## [Prompt]
Leave out the pictures and copy everything else in the entries exactly.

## [Records]
===============

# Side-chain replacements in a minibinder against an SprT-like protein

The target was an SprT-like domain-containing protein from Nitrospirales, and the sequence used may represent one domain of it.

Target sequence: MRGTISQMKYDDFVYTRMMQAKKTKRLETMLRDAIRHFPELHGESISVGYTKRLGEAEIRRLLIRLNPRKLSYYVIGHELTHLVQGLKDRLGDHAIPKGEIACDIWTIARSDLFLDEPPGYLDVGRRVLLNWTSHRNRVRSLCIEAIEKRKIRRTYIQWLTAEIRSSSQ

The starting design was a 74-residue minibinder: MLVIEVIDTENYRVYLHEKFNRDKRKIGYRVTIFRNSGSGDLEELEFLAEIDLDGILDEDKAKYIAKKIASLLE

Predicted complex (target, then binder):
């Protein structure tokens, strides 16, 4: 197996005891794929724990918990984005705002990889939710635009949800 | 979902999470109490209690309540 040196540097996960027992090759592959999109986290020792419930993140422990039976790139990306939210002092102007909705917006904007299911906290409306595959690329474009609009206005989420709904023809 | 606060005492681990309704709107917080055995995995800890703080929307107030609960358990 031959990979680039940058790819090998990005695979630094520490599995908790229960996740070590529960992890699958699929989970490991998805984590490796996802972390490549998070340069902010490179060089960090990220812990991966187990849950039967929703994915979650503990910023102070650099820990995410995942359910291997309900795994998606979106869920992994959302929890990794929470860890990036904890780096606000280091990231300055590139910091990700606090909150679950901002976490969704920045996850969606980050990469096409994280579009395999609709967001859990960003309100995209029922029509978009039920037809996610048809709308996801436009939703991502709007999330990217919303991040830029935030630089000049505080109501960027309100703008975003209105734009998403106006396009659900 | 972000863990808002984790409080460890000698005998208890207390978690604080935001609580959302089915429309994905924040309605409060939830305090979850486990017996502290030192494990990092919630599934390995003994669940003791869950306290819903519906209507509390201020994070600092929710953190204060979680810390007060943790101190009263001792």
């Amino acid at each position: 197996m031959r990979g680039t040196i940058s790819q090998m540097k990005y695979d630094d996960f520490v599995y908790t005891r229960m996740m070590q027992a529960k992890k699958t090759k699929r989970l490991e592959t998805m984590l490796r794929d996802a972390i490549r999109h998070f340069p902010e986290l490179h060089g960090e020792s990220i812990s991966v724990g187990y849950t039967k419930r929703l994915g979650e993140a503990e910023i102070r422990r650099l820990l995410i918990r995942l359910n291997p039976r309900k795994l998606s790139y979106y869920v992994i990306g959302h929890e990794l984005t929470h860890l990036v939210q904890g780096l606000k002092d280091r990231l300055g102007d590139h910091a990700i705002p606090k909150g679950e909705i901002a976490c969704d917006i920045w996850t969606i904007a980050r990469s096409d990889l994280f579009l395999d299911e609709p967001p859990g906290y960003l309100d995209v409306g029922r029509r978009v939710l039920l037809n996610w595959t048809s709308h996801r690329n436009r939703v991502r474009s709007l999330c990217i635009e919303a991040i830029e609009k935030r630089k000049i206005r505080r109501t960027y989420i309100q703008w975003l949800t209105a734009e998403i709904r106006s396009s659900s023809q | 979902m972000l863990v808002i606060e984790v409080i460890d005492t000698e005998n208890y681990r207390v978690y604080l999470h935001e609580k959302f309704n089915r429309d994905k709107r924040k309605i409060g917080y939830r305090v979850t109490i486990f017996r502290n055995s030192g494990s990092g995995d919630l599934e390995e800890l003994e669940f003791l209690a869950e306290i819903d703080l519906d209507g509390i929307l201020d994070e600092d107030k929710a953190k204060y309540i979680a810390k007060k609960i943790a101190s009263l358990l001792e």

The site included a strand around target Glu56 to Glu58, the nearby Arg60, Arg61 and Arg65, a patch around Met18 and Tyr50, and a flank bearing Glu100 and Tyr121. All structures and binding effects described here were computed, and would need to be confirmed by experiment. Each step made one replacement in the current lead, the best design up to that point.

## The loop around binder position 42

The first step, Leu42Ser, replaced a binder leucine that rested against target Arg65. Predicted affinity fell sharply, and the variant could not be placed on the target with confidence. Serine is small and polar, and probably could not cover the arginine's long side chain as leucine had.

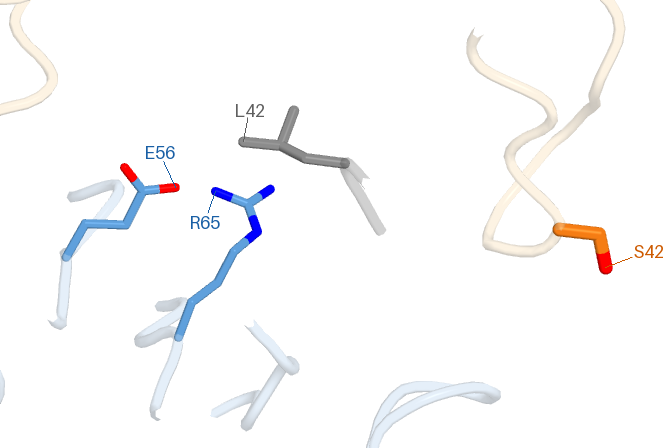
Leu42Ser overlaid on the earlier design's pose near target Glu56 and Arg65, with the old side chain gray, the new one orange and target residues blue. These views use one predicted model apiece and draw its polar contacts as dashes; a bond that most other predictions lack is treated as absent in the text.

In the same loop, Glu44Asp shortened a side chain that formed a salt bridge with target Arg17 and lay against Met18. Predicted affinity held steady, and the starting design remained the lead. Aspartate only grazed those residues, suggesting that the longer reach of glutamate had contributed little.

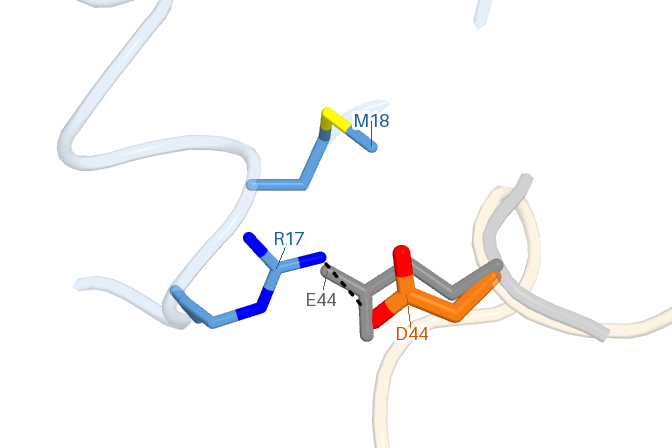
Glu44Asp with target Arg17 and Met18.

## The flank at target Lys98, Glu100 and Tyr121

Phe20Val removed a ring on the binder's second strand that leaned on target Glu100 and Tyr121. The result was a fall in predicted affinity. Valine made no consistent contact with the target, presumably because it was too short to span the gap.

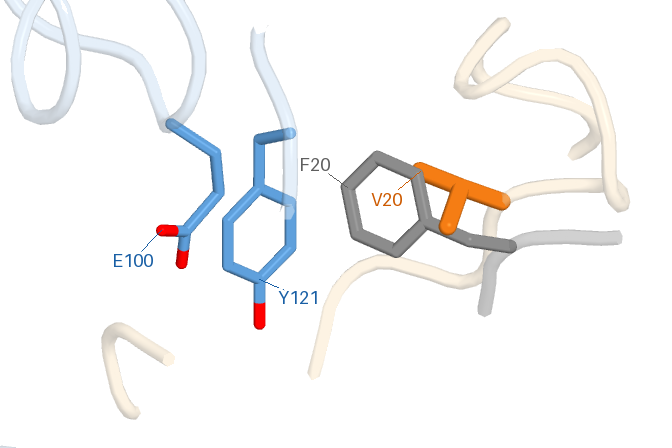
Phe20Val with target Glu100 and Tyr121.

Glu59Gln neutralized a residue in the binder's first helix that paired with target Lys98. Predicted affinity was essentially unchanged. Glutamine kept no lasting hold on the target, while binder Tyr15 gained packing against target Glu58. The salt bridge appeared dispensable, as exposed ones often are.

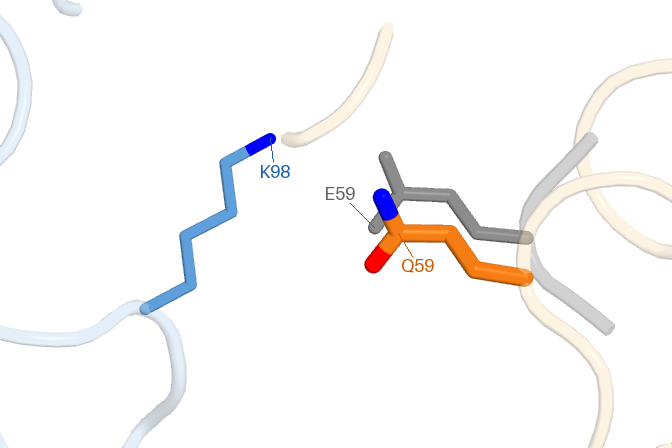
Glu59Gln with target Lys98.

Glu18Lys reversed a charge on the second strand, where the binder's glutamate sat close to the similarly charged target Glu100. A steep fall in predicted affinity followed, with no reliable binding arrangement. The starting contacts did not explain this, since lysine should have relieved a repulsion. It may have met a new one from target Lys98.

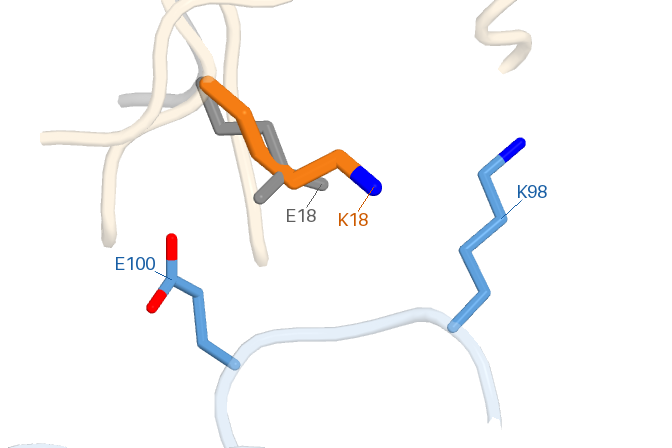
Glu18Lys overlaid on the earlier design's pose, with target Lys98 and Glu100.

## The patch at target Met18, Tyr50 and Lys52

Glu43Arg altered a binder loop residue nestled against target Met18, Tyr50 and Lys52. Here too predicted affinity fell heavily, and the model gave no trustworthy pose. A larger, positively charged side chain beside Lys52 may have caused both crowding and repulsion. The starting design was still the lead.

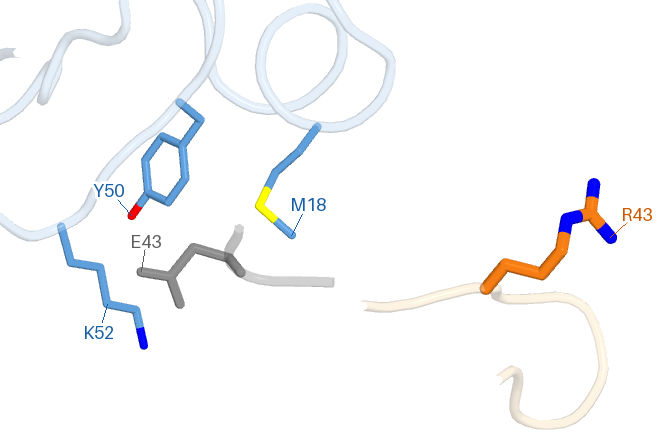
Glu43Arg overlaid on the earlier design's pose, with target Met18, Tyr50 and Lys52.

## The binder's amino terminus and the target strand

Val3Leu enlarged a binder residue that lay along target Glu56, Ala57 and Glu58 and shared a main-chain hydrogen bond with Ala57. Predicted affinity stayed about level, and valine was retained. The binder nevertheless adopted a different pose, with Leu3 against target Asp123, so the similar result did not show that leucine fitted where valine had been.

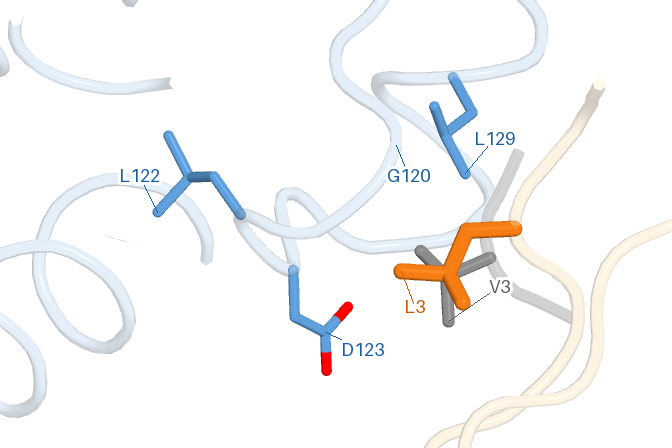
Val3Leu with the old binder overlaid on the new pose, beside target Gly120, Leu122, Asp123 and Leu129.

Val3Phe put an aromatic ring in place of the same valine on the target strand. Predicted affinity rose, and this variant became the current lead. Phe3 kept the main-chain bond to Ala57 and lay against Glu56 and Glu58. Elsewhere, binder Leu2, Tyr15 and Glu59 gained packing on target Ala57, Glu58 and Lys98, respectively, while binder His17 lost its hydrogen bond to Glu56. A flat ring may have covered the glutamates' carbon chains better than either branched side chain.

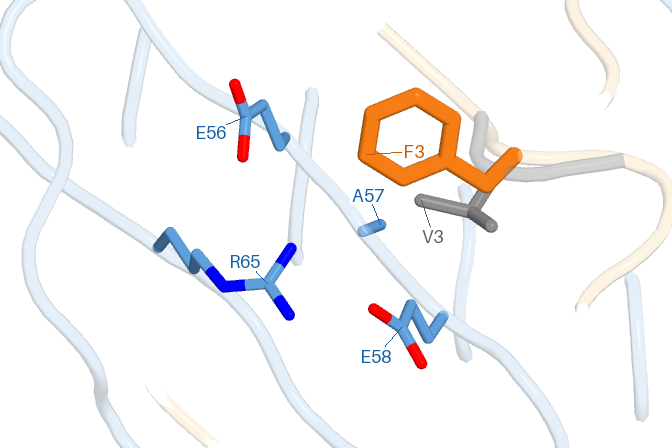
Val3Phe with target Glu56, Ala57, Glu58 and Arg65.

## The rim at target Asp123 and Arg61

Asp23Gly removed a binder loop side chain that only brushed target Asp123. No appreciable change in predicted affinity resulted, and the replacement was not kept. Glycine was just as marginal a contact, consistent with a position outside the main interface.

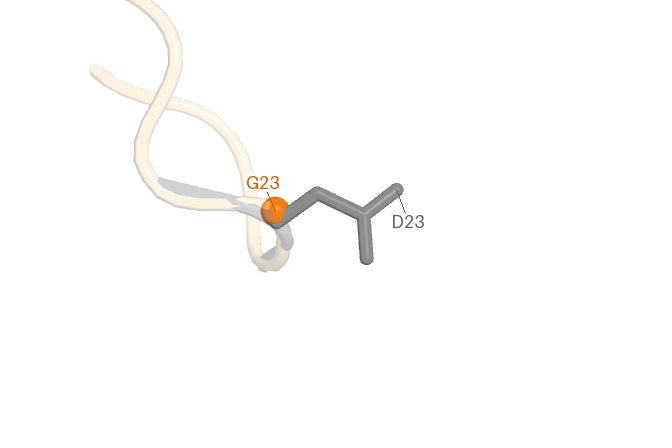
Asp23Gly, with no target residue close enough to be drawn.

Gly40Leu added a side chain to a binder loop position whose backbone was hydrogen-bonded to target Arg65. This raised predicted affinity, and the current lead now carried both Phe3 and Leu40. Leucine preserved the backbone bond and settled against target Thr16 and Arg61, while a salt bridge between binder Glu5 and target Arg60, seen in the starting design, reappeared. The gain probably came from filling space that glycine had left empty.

===============

## [Result of the task]
# Side-chain replacements in a minibinder against an SprT-like protein

The target was an SprT-like domain-containing protein from Nitrospirales, and the sequence used may represent one domain of it.

Target sequence: MRGTISQMKYDDFVYTRMMQAKKTKRLETMLRDAIRHFPELHGESISVGYTKRLGEAEIRRLLIRLNPRKLSYYVIGHELTHLVQGLKDRLGDHAIPKGEIACDIWTIARSDLFLDEPPGYLDVGRRVLLNWTSHRNRVRSLCIEAIEKRKIRRTYIQWLTAEIRSSSQ

The starting design was a 74-residue minibinder: MLVIEVIDTENYRVYLHEKFNRDKRKIGYRVTIFRNSGSGDLEELEFLAEIDLDGILDEDKAKYIAKKIASLLE

Predicted complex (target, then binder):
């Protein structure tokens, strides 16, 4: 197996005891794929724990918990984005705002990889939710635009949800 | 979902999470109490209690309540 040196540097996960027992090759592959999109986290020792419930993140422990039976790139990306939210002092102007909705917006904007299911906290409306595959690329474009609009206005989420709904023809 | 606060005492681990309704709107917080055995995995800890703080929307107030609960358990 031959990979680039940058790819090998990005695979630094520490599995908790229960996740070590529960992890699958699929989970490991998805984590490796996802972390490549998070340069902010490179060089960090990220812990991966187990849950039967929703994915979650503990910023102070650099820990995410995942359910291997309900795994998606979106869920992994959302929890990794929470860890990036904890780096606000280091990231300055590139910091990700606090909150679950901002976490969704920045996850969606980050990469096409994280579009395999609709967001859990960003309100995209029922029509978009039920037809996610048809709308996801436009939703991502709007999330990217919303991040830029935030630089000049505080109501960027309100703008975003209105734009998403106006396009659900 | 972000863990808002984790409080460890000698005998208890207390978690604080935001609580959302089915429309994905924040309605409060939830305090979850486990017996502290030192494990990092919630599934390995003994669940003791869950306290819903519906209507509390201020994070600092929710953190204060979680810390007060943790101190009263001792």
């Amino acid at each position: 197996m031959r990979g680039t040196i940058s790819q090998m540097k990005y695979d630094d996960f520490v599995y908790t005891r229960m996740m070590q027992a529960k992890k699958t090759k699929r989970l490991e592959t998805m984590l490796r794929d996802a972390i490549r999109h998070f340069p902010e986290l490179h060089g960090e020792s990220i812990s991966v724990g187990y849950t039967k419930r929703l994915g979650e993140a503990e910023i102070r422990r650099l820990l995410i918990r995942l359910n291997p039976r309900k795994l998606s790139y979106y869920v992994i990306g959302h929890e990794l984005t929470h860890l990036v939210q904890g780096l606000k002092d280091r990231l300055g102007d590139h910091a990700i705002p606090k909150g679950e909705i901002a976490c969704d917006i920045w996850t969606i904007a980050r990469s096409d990889l994280f579009l395999d299911e609709p967001p859990g906290y960003l309100d995209v409306g029922r029509r978009v939710l039920l037809n996610w595959t048809s709308h996801r690329n436009r939703v991502r474009s709007l999330c990217i635009e919303a991040i830029e609009k935030r630089k000049i206005r505080r109501t960027y989420i309100q703008w975003l949800t209105a734009e998403i709904r106006s396009s659900s023809q | 979902m972000l863990v808002i606060e984790v409080i460890d005492t000698e005998n208890y681990r207390v978690y604080l999470h935001e609580k959302f309704n089915r429309d994905k709107r924040k309605i409060g917080y939830r305090v979850t109490i486990f017996r502290n055995s030192g494990s990092g995995d919630l599934e390995e800890l003994e669940f003791l209690a869950e306290i819903d703080l519906d209507g509390i929307l201020d994070e600092d107030k929710a953190k204060y309540i979680a810390k007060k609960i943790a101190s009263l358990l001792e």

The site included a strand around target Glu56 to Glu58, the nearby Arg60, Arg61 and Arg65, a patch around Met18 and Tyr50, and a flank bearing Glu100 and Tyr121. All structures and binding effects described here were computed, and would need to be confirmed by experiment. Each step made one replacement in the current lead, the best design up to that point.

## The loop around binder position 42

The first step, Leu42Ser, replaced a binder leucine that rested against target Arg65. Predicted affinity fell sharply, and the variant could not be placed on the target with confidence. Serine is small and polar, and probably could not cover the arginine's long side chain as leucine had.

Leu42Ser overlaid on the earlier design's pose near target Glu56 and Arg65, with the old side chain gray, the new one orange and target residues blue. These views use one predicted model apiece and draw its polar contacts as dashes; a bond that most other predictions lack is treated as absent in the text.

In the same loop, Glu44Asp shortened a side chain that formed a salt bridge with target Arg17 and lay against Met18. Predicted affinity held steady, and the starting design remained the lead. Aspartate only grazed those residues, suggesting that the longer reach of glutamate had contributed little.

Glu44Asp with target Arg17 and Met18.

## The flank at target Lys98, Glu100 and Tyr121

Phe20Val removed a ring on the binder's second strand that leaned on target Glu100 and Tyr121. The result was a fall in predicted affinity. Valine made no consistent contact with the target, presumably because it was too short to span the gap.

Phe20Val with target Glu100 and Tyr121.

Glu59Gln neutralized a residue in the binder's first helix that paired with target Lys98. Predicted affinity was essentially unchanged. Glutamine kept no lasting hold on the target, while binder Tyr15 gained packing against target Glu58. The salt bridge appeared dispensable, as exposed ones often are.

Glu59Gln with target Lys98.

Glu18Lys reversed a charge on the second strand, where the binder's glutamate sat close to the similarly charged target Glu100. A steep fall in predicted affinity followed, with no reliable binding arrangement. The starting contacts did not explain this, since lysine should have relieved a repulsion. It may have met a new one from target Lys98.

Glu18Lys overlaid on the earlier design's pose, with target Lys98 and Glu100.

## The patch at target Met18, Tyr50 and Lys52

Glu43Arg altered a binder loop residue nestled against target Met18, Tyr50 and Lys52. Here too predicted affinity fell heavily, and the model gave no trustworthy pose. A larger, positively charged side chain beside Lys52 may have caused both crowding and repulsion. The starting design was still the lead.

Glu43Arg overlaid on the earlier design's pose, with target Met18, Tyr50 and Lys52.

## The binder's amino terminus and the target strand

Val3Leu enlarged a binder residue that lay along target Glu56, Ala57 and Glu58 and shared a main-chain hydrogen bond with Ala57. Predicted affinity stayed about level, and valine was retained. The binder nevertheless adopted a different pose, with Leu3 against target Asp123, so the similar result did not show that leucine fitted where valine had been.

Val3Leu with the old binder overlaid on the new pose, beside target Gly120, Leu122, Asp123 and Leu129.

Val3Phe put an aromatic ring in place of the same valine on the target strand. Predicted affinity rose, and this variant became the current lead. Phe3 kept the main-chain bond to Ala57 and lay against Glu56 and Glu58. Elsewhere, binder Leu2, Tyr15 and Glu59 gained packing on target Ala57, Glu58 and Lys98, respectively, while binder His17 lost its hydrogen bond to Glu56. A flat ring may have covered the glutamates' carbon chains better than either branched side chain.

Val3Phe with target Glu56, Ala57, Glu58 and Arg65.

## The rim at target Asp123 and Arg61

Asp23Gly removed a binder loop side chain that only brushed target Asp123. No appreciable change in predicted affinity resulted, and the replacement was not kept. Glycine was just as marginal a contact, consistent with a position outside the main interface.

Asp23Gly, with no target residue close enough to be drawn.

Gly40Leu added a side chain to a binder loop position whose backbone was hydrogen-bonded to target Arg65. This raised predicted affinity, and the current lead now carried both Phe3 and Leu40. Leucine preserved the backbone bond and settled against target Thr16 and Arg61, while a salt bridge between binder Glu5 and target Arg60, seen in the starting design, reappeared. The gain probably came from filling space that glycine had left empty.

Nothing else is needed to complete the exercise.